Zwei Absätze runden das Kapitel ab. Zum einen wird angedeutet, was Leuforia in den Neumondnächten treibt und sie ansonsten als Lockvogel oder Projektionsfläche für die Begehrlichkeiten der Rekruten dient. Sie genießt dies einerseits, gleichwohl sie die willfährigen Opfer ihrer Verführungskünste zugleich verachtet. Ihr berückendes Aussehen ist eines ihrer Machtmittel, generell eines der Weiblichkeit, mit dem sich manche Zeitgenossin mit ihren Reizen durchzusetzen weiß.

Zum anderen wird näher beschrieben, welche Metamorphose mit Furarius geschieht, wenn er sich zum Drachen wandelt.

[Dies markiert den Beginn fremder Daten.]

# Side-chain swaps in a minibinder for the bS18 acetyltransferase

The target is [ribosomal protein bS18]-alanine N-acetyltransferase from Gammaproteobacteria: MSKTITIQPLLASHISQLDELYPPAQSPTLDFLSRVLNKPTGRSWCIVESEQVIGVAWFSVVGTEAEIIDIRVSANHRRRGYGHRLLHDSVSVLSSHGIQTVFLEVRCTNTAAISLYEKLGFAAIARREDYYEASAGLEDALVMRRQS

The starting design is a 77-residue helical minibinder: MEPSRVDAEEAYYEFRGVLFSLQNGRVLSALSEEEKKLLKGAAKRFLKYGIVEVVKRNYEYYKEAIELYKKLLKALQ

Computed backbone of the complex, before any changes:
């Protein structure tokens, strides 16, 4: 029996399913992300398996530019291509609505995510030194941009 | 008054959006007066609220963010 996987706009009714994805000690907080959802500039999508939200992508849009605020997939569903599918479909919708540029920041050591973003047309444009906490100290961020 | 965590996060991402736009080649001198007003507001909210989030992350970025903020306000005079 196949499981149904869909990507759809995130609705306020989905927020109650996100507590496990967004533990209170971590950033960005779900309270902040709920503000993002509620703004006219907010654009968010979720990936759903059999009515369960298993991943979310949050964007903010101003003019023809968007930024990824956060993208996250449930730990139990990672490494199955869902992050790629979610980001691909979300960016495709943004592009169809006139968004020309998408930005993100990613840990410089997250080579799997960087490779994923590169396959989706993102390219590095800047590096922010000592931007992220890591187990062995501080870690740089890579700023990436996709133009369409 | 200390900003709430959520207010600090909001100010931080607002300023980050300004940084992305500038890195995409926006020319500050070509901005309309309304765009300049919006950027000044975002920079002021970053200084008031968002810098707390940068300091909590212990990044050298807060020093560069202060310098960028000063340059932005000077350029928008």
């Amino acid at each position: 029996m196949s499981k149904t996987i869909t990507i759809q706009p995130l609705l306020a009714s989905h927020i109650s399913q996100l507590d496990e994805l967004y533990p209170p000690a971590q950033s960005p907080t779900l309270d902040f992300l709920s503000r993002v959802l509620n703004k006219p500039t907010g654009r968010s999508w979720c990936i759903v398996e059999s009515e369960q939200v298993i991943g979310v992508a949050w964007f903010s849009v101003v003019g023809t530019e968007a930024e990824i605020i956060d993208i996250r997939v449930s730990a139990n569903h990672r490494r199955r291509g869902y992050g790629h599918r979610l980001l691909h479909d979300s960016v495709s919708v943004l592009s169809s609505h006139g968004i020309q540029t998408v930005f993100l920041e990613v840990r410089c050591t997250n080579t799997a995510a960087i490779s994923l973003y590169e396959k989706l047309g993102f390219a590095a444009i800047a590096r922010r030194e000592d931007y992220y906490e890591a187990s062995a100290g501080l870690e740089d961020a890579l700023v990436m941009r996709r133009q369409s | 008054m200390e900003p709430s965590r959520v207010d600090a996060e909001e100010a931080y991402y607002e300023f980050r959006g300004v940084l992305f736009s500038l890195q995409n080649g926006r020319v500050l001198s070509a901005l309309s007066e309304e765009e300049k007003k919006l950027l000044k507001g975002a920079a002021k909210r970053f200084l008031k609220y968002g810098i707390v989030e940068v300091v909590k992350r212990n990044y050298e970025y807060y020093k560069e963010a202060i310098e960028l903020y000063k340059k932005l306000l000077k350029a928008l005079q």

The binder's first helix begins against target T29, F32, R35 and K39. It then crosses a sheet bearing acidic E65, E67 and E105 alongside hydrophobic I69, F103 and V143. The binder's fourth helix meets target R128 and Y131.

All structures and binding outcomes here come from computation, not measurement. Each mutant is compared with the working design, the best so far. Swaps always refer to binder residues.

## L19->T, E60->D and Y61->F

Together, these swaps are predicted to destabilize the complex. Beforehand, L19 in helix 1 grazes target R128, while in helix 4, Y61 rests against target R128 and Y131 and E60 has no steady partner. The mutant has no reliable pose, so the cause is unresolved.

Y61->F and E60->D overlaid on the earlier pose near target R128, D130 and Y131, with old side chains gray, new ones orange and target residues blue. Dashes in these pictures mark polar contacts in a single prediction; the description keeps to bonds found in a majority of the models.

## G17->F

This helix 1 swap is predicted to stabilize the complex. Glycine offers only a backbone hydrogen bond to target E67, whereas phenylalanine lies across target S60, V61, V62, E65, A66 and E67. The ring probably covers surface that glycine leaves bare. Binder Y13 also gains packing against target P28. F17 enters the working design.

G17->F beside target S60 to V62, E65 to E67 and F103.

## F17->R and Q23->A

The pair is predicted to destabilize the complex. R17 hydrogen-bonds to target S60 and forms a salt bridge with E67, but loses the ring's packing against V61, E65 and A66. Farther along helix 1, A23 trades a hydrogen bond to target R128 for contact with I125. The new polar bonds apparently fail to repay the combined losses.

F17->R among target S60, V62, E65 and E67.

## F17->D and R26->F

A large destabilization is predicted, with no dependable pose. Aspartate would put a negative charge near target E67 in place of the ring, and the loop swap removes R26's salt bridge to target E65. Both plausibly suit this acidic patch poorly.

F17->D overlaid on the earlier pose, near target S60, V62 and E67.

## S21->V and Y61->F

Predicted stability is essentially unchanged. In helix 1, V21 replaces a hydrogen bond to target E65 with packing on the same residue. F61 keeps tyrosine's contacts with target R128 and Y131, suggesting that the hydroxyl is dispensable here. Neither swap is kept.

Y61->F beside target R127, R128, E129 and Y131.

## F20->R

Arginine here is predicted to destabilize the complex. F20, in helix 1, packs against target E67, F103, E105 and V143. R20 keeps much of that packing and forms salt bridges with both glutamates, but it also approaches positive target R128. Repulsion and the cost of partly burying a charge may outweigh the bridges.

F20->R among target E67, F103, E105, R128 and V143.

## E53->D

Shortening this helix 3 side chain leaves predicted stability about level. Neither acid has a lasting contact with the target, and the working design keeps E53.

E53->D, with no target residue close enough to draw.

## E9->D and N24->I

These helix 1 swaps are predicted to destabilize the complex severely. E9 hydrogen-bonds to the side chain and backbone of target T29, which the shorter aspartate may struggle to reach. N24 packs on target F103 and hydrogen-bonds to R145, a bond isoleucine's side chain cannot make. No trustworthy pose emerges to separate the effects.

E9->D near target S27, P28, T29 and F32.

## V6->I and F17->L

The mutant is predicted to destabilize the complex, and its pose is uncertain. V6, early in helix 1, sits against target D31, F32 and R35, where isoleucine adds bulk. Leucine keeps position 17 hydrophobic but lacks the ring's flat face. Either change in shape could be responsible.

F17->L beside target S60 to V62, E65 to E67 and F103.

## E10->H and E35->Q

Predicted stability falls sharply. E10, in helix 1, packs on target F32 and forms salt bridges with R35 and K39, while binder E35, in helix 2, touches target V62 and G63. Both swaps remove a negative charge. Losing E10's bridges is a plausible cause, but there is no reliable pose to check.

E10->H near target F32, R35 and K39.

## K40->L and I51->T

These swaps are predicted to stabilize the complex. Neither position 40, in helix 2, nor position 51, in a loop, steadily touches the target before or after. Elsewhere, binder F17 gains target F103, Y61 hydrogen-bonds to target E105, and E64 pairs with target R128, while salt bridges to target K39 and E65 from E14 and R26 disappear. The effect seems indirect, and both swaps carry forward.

Hier sollte auch ein wenig anklingen, welche furchtbare Gestalt Aurelia im Schlussakkord gegenüber stehen wird, denn ihr wächst es zu, dieses gepanzerte Monstrum im Duell zur Strecke zu bringen.

Viel mehr ist zu diesem kurzen Kapitel nicht aufzuhellen. Eingeflochten seien noch die Hinweise, dass in der Kette der zwölf Schilderungen einerseits stets handlungstreibende Komplotte ersonnen werden und andererseits auch die jahreszeitlichen Abläufe eingestreut werden, so dass dem Leser hoffentlich besser eine Einordnung der Abfolge gelingen kann.